X
Business

Researcher: Sears' use of ComScore software falls short on privacy

Ben Edelman, an assistant professor at the Harvard Business School and noted anti-spyware researcher, says Sears and Kmart customers are giving up too much private data when they join a marketing program called "My SHC Community."Edelman walks through the installation of the ComScore software that powers Sears Holdings Community (SHC) and then argues that Sears falls short of Federal Trade Commission privacy standards.
Written by Larry Dignan, Contributor

Ben Edelman, an assistant professor at the Harvard Business School and noted anti-spyware researcher, says Sears and Kmart customers are giving up too much private data when they join a marketing program called "My SHC Community."

Edelman walks through the installation of the ComScore software that powers Sears Holdings Community (SHC) and then argues that Sears falls short of Federal Trade Commission privacy standards. Sears begs to differ and says it gives consumers adequate notice.

Sears may think a notice (582 words per Edelman) with a bunch of legalese that no one will read--privacy statements are crafted so no human can possibly comprehend them--is good enough, but Edelman notes that text noting Sears will "confidentially track your online browsing" is easy to miss.

Edelman's big beef: A Sears user has no clue that he is downloading software and being tracked. He writes:

The SHC/ComScore violation could hardly be simpler. The FTC requires that software makers and distributors provide clear, prominent, unavoidable notice of the key terms. SHC's installation of ComScore did nothing of the kind.

A few thoughts about Edelman's missive:

Privacy statements are bunk and they need to change. Edelman writes:

Pressing "Join" in the SHC screen takes a user to a "Welcome to My SHC Community" page which requests the user's name, address, and household size. The page then presents a document labeled "Privacy Statement and User License Agreement" -- 2,971 words of text, shown in a small scroll box with just ten lines visible, requiring fully 54 on-screen pages to view in full. The initial screen of text is consistent with the "privacy statement" heading: The visible text indicates that the document describes "what information [SHC] gather[s and] how [SHC] use[s] it" -- typical subjects for a privacy policy. But despite the title and the first screen of text, the document actually proceeds to an entirely different subject, namely downloadable software and its far-reaching effects: The tenth page admits that the application "monitors all of the Internet behavior that occurs on the computer on which you install the application, including ... filling a shopping basket, completing an application form, or checking your ... personal financial or health information." That's remarkably comprehensive tracking -- but mentioned in a disclosure few users are likely to find, since few users will read through to page 10 of the license.

When it comes to privacy statements, Sears is just doing the standard industry practice. What needs to happen is that privacy statements need to be boiled down in a way that's readable. How about a few bullet points noting you are being tracked? That's too user friendly. Besides, no one would download the software.

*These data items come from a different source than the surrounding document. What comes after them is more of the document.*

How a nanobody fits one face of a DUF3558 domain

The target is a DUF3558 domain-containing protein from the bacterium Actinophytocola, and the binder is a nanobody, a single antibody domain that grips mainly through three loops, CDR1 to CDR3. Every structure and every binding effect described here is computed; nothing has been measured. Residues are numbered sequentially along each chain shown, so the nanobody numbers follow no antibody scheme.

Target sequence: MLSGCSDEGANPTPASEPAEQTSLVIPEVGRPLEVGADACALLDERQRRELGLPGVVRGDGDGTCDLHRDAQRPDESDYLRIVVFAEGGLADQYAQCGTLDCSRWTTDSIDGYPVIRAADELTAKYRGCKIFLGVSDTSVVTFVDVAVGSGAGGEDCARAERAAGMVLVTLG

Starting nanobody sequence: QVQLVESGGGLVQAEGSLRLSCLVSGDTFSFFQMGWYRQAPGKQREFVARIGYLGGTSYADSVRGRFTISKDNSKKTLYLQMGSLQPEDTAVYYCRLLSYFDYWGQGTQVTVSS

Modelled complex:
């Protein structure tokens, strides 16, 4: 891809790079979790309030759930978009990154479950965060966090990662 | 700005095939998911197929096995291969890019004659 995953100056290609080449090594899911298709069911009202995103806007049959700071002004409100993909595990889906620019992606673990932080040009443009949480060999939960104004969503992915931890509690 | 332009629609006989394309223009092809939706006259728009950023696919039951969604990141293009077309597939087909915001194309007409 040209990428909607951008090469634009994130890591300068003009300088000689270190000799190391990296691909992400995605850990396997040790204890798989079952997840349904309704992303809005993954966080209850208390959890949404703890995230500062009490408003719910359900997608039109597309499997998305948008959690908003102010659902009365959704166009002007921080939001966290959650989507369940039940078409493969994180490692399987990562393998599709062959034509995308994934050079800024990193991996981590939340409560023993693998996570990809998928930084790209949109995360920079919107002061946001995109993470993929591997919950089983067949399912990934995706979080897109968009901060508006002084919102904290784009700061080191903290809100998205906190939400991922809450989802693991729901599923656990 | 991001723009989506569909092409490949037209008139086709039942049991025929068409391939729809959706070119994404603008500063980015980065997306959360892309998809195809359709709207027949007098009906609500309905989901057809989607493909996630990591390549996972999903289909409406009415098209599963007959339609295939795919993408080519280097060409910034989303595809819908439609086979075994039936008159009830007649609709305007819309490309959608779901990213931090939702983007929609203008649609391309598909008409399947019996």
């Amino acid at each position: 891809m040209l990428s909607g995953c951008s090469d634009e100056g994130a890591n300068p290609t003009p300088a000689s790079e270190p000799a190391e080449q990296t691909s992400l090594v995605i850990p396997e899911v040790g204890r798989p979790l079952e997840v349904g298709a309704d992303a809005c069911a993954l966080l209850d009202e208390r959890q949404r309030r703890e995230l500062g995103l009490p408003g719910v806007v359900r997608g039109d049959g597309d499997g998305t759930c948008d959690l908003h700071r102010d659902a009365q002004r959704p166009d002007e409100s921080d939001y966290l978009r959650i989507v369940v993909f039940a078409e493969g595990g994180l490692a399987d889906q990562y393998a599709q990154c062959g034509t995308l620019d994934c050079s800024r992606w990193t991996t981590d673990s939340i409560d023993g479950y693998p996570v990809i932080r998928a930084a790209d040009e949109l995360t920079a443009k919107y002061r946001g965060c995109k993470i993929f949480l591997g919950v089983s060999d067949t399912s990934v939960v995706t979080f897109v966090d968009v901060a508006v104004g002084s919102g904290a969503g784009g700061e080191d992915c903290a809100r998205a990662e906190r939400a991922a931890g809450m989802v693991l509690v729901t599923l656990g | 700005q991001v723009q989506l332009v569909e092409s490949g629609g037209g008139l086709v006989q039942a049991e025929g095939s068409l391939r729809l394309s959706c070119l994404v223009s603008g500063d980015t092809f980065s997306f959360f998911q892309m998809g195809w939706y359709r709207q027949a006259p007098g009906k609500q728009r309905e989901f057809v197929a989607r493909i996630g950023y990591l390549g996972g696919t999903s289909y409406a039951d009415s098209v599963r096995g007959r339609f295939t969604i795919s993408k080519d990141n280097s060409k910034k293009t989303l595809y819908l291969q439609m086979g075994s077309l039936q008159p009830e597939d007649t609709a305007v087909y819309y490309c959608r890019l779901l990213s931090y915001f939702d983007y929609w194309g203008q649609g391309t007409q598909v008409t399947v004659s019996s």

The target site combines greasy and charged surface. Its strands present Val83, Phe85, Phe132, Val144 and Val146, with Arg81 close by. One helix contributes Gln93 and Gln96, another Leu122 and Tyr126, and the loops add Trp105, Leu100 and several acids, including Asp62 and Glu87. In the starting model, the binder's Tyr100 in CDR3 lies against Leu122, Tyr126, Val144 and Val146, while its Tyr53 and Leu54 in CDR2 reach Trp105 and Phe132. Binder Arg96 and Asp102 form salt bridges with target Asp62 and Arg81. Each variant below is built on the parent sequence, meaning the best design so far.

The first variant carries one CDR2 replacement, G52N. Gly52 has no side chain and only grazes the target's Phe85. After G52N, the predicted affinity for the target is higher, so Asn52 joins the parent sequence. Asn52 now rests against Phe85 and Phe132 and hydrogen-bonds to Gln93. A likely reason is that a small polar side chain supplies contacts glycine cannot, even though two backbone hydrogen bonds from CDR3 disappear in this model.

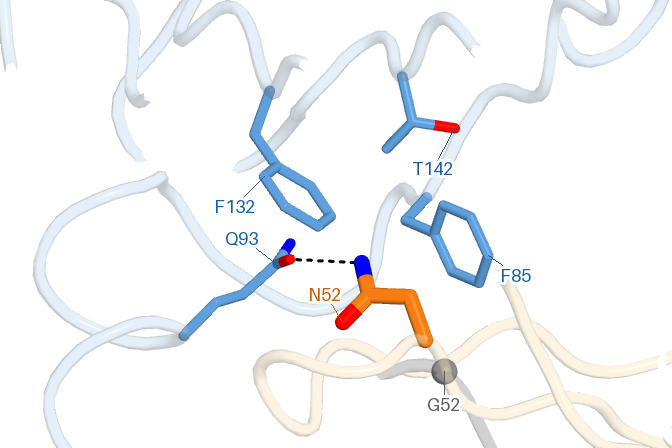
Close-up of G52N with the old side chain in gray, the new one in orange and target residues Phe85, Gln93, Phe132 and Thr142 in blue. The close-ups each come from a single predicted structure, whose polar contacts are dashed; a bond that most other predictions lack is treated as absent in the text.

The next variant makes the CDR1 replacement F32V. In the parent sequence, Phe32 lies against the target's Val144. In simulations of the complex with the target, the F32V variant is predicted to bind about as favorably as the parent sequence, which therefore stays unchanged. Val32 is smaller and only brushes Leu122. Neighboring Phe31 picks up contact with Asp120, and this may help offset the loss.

If this tracking software was kosher Sears wouldn't use a bunch of different names to throw people off the scent. Edelman writes:

The initial SHC email refers to the ComScore software as "VoiceFive." The license agreement refers to the ComScore software as "our application" and "this application." The ActiveX prompt gives no product name, and it reports company name "TMRG, Inc." These conflicting names (see screens) prevent users from figuring out what software they are asked to accept. Furthermore, none of these names gives users any easy way to determine what the software is or what it does. In contrast, if SHC used the company name "ComScore" or the product name "RelevantKnowledge," users could run a search at any search engine.

This incident brings to life one of the risk factors about ComScore's business model. As previously noted, ComScore has been up front about the risks of its panels and the reluctance to download its tracking software. Edelman notes:

The basic challenge is that users don't want ComScore software. ComScore offers users nothing sufficiently valuable to compensate them for the serious privacy invasion ComScore's software entails. There's no good reason why users should share information about their browsing, purchasing, and other online activities. So time and time again, ComScore and its partners resort to trickery (or worse) to get their software onto users' PCs.

Simply put, these ComScore risk factors--outlined in SEC filings--are more than boilerplate fodder.